## Assigned task
Omit all pictures and give the records below again exactly as written.
——————
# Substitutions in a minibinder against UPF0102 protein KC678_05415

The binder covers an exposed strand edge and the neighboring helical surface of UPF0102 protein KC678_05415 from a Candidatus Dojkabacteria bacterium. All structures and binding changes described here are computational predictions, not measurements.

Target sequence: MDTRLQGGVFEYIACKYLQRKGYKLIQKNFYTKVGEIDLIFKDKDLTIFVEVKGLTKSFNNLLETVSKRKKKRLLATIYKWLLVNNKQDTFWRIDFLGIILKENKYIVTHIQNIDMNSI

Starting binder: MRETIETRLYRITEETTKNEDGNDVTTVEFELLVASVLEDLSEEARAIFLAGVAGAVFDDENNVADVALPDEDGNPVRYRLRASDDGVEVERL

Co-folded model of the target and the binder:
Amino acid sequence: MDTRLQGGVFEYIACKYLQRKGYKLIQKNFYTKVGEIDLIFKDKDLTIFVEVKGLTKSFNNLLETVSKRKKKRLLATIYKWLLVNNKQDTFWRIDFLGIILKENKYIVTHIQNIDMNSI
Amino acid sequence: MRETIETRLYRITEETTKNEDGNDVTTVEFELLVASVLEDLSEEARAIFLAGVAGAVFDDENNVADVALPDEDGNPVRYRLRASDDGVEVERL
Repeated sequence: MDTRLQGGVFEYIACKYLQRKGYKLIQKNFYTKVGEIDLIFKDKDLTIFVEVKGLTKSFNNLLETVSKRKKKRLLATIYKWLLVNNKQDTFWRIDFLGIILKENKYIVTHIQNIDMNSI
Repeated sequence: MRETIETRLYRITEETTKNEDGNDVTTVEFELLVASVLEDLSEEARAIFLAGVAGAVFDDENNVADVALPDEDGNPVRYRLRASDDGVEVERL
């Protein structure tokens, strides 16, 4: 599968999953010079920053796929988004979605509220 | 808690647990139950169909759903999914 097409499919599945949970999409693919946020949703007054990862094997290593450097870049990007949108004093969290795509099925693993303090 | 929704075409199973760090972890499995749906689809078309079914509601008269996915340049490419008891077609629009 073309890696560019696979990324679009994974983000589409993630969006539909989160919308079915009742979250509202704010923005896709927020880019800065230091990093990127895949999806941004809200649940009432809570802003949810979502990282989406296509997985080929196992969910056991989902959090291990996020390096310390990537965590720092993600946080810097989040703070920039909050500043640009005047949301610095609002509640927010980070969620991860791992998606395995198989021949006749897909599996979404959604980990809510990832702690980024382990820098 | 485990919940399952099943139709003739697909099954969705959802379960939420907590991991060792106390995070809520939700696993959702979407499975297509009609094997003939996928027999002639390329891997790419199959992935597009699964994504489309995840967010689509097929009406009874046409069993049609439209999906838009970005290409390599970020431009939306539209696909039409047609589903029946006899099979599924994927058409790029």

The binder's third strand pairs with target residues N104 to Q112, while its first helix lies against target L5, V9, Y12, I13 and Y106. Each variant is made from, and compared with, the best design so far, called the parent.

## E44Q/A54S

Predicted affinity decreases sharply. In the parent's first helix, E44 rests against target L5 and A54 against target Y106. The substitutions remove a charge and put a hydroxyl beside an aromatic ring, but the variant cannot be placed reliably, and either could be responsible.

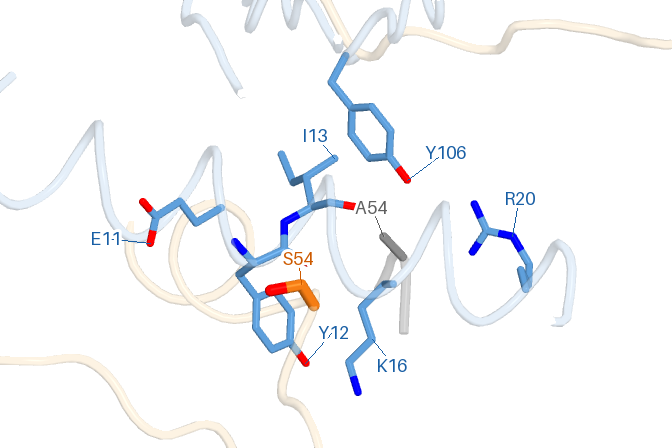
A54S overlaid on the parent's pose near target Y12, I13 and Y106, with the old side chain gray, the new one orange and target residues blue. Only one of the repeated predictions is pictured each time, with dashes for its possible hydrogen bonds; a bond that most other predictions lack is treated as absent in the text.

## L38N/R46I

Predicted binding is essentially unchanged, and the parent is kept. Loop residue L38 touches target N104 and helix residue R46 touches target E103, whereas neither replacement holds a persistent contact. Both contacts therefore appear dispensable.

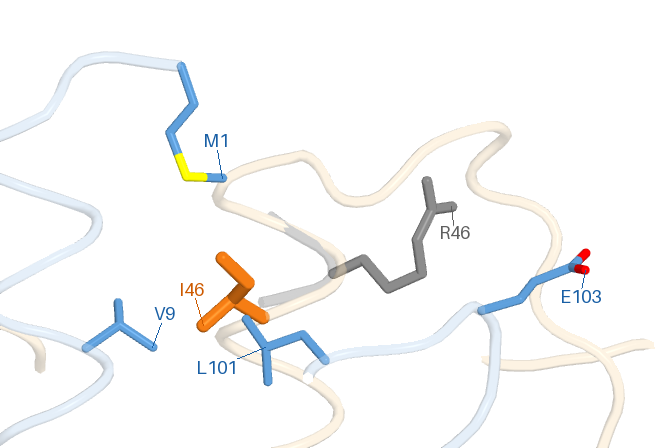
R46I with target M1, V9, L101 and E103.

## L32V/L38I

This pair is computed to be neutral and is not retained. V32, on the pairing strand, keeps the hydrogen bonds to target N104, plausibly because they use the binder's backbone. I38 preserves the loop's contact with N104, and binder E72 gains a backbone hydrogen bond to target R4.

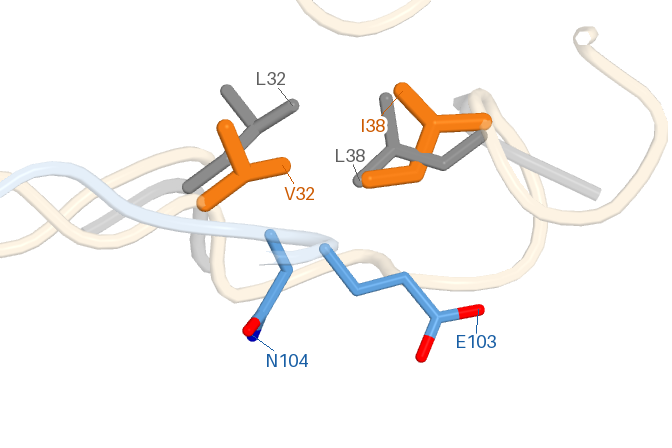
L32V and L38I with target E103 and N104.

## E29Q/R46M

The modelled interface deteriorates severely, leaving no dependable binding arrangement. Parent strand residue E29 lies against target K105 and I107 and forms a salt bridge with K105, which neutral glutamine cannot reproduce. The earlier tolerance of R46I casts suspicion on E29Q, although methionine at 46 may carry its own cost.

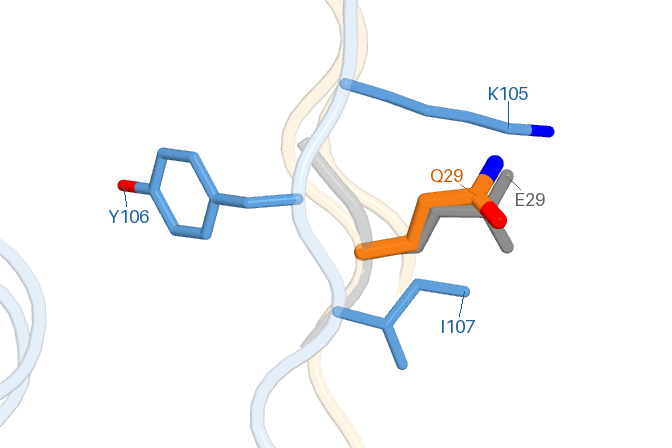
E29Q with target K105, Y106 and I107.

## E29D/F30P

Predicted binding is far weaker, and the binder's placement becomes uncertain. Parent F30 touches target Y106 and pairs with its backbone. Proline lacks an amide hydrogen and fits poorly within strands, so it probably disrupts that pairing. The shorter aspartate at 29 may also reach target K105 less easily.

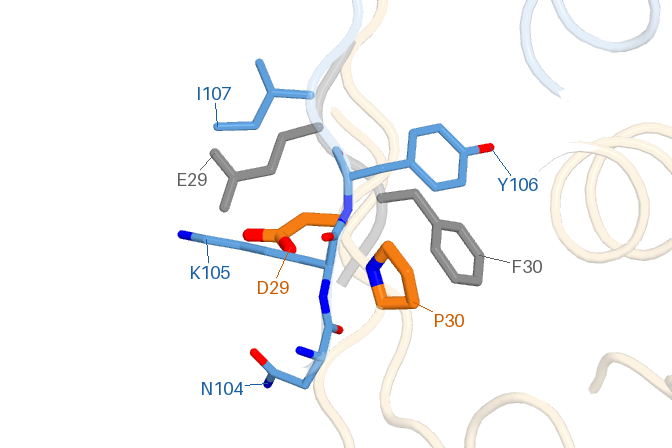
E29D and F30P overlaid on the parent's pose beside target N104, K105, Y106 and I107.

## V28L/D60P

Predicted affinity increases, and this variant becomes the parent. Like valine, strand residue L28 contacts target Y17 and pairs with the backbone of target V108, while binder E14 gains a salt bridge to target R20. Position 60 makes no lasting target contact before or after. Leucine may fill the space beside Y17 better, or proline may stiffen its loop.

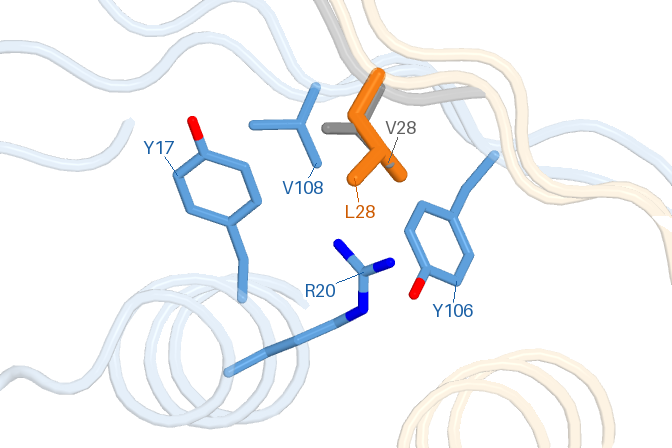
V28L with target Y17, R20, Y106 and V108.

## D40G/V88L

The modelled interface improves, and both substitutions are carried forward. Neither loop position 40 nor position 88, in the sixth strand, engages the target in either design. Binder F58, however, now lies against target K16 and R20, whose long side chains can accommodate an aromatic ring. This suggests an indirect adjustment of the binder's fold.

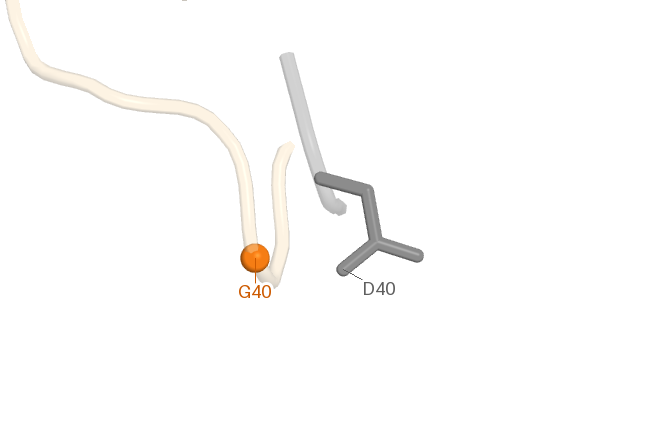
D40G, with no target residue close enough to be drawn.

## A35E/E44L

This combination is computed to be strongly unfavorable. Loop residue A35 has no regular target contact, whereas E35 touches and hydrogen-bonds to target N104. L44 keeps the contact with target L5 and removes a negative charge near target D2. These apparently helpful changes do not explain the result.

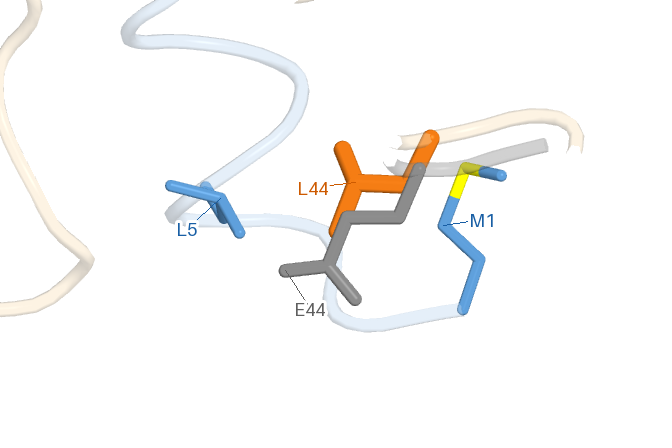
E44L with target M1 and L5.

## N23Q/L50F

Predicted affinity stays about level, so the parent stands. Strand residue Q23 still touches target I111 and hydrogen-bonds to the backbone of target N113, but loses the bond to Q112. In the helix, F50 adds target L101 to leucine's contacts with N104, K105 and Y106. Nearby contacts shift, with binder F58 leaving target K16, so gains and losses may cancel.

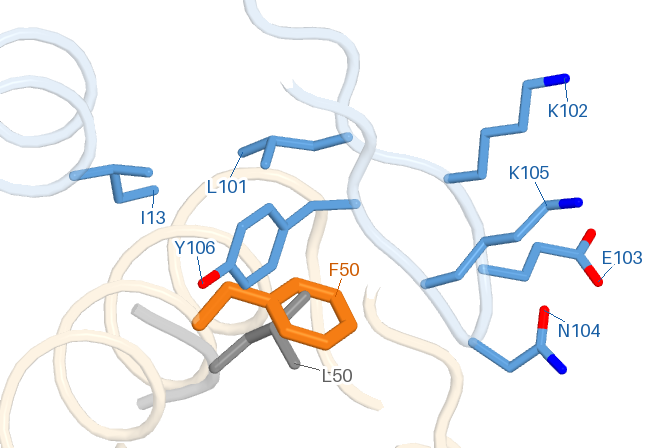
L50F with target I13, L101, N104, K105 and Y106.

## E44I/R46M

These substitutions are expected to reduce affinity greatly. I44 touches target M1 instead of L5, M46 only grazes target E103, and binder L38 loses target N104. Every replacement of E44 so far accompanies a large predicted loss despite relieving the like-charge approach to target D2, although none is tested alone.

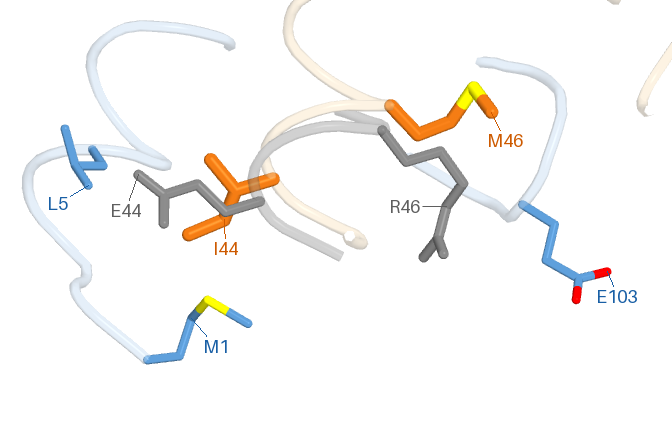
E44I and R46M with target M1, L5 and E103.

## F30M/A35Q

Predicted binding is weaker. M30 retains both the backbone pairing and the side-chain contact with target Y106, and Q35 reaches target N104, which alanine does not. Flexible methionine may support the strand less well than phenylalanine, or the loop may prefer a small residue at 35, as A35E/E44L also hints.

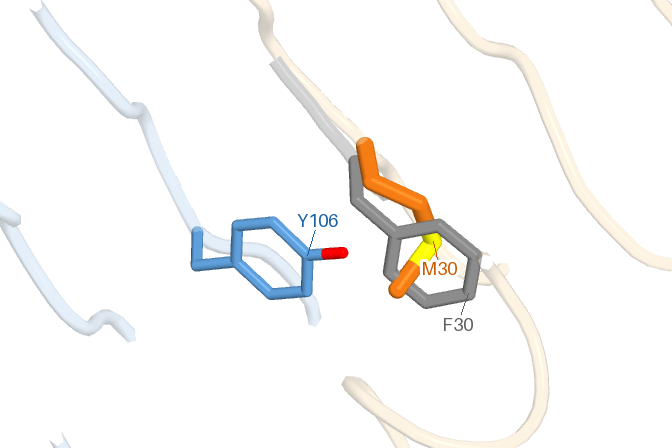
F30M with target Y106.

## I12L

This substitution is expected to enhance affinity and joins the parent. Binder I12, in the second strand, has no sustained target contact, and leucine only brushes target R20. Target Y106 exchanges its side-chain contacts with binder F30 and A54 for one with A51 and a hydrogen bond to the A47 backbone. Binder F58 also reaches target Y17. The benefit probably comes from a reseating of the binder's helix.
——————
## Exercise solution
# Substitutions in a minibinder against UPF0102 protein KC678_05415

The binder covers an exposed strand edge and the neighboring helical surface of UPF0102 protein KC678_05415 from a Candidatus Dojkabacteria bacterium. All structures and binding changes described here are computational predictions, not measurements.

Target sequence: MDTRLQGGVFEYIACKYLQRKGYKLIQKNFYTKVGEIDLIFKDKDLTIFVEVKGLTKSFNNLLETVSKRKKKRLLATIYKWLLVNNKQDTFWRIDFLGIILKENKYIVTHIQNIDMNSI

Starting binder: MRETIETRLYRITEETTKNEDGNDVTTVEFELLVASVLEDLSEEARAIFLAGVAGAVFDDENNVADVALPDEDGNPVRYRLRASDDGVEVERL

Co-folded model of the target and the binder:
Amino acid sequence: MDTRLQGGVFEYIACKYLQRKGYKLIQKNFYTKVGEIDLIFKDKDLTIFVEVKGLTKSFNNLLETVSKRKKKRLLATIYKWLLVNNKQDTFWRIDFLGIILKENKYIVTHIQNIDMNSI
Amino acid sequence: MRETIETRLYRITEETTKNEDGNDVTTVEFELLVASVLEDLSEEARAIFLAGVAGAVFDDENNVADVALPDEDGNPVRYRLRASDDGVEVERL
Repeated sequence: MDTRLQGGVFEYIACKYLQRKGYKLIQKNFYTKVGEIDLIFKDKDLTIFVEVKGLTKSFNNLLETVSKRKKKRLLATIYKWLLVNNKQDTFWRIDFLGIILKENKYIVTHIQNIDMNSI
Repeated sequence: MRETIETRLYRITEETTKNEDGNDVTTVEFELLVASVLEDLSEEARAIFLAGVAGAVFDDENNVADVALPDEDGNPVRYRLRASDDGVEVERL
């Protein structure tokens, strides 16, 4: 599968999953010079920053796929988004979605509220 | 808690647990139950169909759903999914 097409499919599945949970999409693919946020949703007054990862094997290593450097870049990007949108004093969290795509099925693993303090 | 929704075409199973760090972890499995749906689809078309079914509601008269996915340049490419008891077609629009 073309890696560019696979990324679009994974983000589409993630969006539909989160919308079915009742979250509202704010923005896709927020880019800065230091990093990127895949999806941004809200649940009432809570802003949810979502990282989406296509997985080929196992969910056991989902959090291990996020390096310390990537965590720092993600946080810097989040703070920039909050500043640009005047949301610095609002509640927010980070969620991860791992998606395995198989021949006749897909599996979404959604980990809510990832702690980024382990820098 | 485990919940399952099943139709003739697909099954969705959802379960939420907590991991060792106390995070809520939700696993959702979407499975297509009609094997003939996928027999002639390329891997790419199959992935597009699964994504489309995840967010689509097929009406009874046409069993049609439209999906838009970005290409390599970020431009939306539209696909039409047609589903029946006899099979599924994927058409790029």

The binder's third strand pairs with target residues N104 to Q112, while its first helix lies against target L5, V9, Y12, I13 and Y106. Each variant is made from, and compared with, the best design so far, called the parent.

## E44Q/A54S

Predicted affinity decreases sharply. In the parent's first helix, E44 rests against target L5 and A54 against target Y106. The substitutions remove a charge and put a hydroxyl beside an aromatic ring, but the variant cannot be placed reliably, and either could be responsible.

A54S overlaid on the parent's pose near target Y12, I13 and Y106, with the old side chain gray, the new one orange and target residues blue. Only one of the repeated predictions is pictured each time, with dashes for its possible hydrogen bonds; a bond that most other predictions lack is treated as absent in the text.

## L38N/R46I

Predicted binding is essentially unchanged, and the parent is kept. Loop residue L38 touches target N104 and helix residue R46 touches target E103, whereas neither replacement holds a persistent contact. Both contacts therefore appear dispensable.

R46I with target M1, V9, L101 and E103.

## L32V/L38I

This pair is computed to be neutral and is not retained. V32, on the pairing strand, keeps the hydrogen bonds to target N104, plausibly because they use the binder's backbone. I38 preserves the loop's contact with N104, and binder E72 gains a backbone hydrogen bond to target R4.

L32V and L38I with target E103 and N104.

## E29Q/R46M

The modelled interface deteriorates severely, leaving no dependable binding arrangement. Parent strand residue E29 lies against target K105 and I107 and forms a salt bridge with K105, which neutral glutamine cannot reproduce. The earlier tolerance of R46I casts suspicion on E29Q, although methionine at 46 may carry its own cost.

E29Q with target K105, Y106 and I107.

## E29D/F30P

Predicted binding is far weaker, and the binder's placement becomes uncertain. Parent F30 touches target Y106 and pairs with its backbone. Proline lacks an amide hydrogen and fits poorly within strands, so it probably disrupts that pairing. The shorter aspartate at 29 may also reach target K105 less easily.

E29D and F30P overlaid on the parent's pose beside target N104, K105, Y106 and I107.

## V28L/D60P

Predicted affinity increases, and this variant becomes the parent. Like valine, strand residue L28 contacts target Y17 and pairs with the backbone of target V108, while binder E14 gains a salt bridge to target R20. Position 60 makes no lasting target contact before or after. Leucine may fill the space beside Y17 better, or proline may stiffen its loop.

V28L with target Y17, R20, Y106 and V108.

## D40G/V88L

The modelled interface improves, and both substitutions are carried forward. Neither loop position 40 nor position 88, in the sixth strand, engages the target in either design. Binder F58, however, now lies against target K16 and R20, whose long side chains can accommodate an aromatic ring. This suggests an indirect adjustment of the binder's fold.

D40G, with no target residue close enough to be drawn.

## A35E/E44L

This combination is computed to be strongly unfavorable. Loop residue A35 has no regular target contact, whereas E35 touches and hydrogen-bonds to target N104. L44 keeps the contact with target L5 and removes a negative charge near target D2. These apparently helpful changes do not explain the result.

E44L with target M1 and L5.

## N23Q/L50F

Predicted affinity stays about level, so the parent stands. Strand residue Q23 still touches target I111 and hydrogen-bonds to the backbone of target N113, but loses the bond to Q112. In the helix, F50 adds target L101 to leucine's contacts with N104, K105 and Y106. Nearby contacts shift, with binder F58 leaving target K16, so gains and losses may cancel.

L50F with target I13, L101, N104, K105 and Y106.

## E44I/R46M

These substitutions are expected to reduce affinity greatly. I44 touches target M1 instead of L5, M46 only grazes target E103, and binder L38 loses target N104. Every replacement of E44 so far accompanies a large predicted loss despite relieving the like-charge approach to target D2, although none is tested alone.

E44I and R46M with target M1, L5 and E103.

## F30M/A35Q

Predicted binding is weaker. M30 retains both the backbone pairing and the side-chain contact with target Y106, and Q35 reaches target N104, which alanine does not. Flexible methionine may support the strand less well than phenylalanine, or the loop may prefer a small residue at 35, as A35E/E44L also hints.

F30M with target Y106.

## I12L

This substitution is expected to enhance affinity and joins the parent. Binder I12, in the second strand, has no sustained target contact, and leucine only brushes target R20. Target Y106 exchanges its side-chain contacts with binder F30 and A54 for one with A51 and a hydrogen bond to the A47 backbone. Binder F58 also reaches target Y17. The benefit probably comes from a reseating of the binder's helix.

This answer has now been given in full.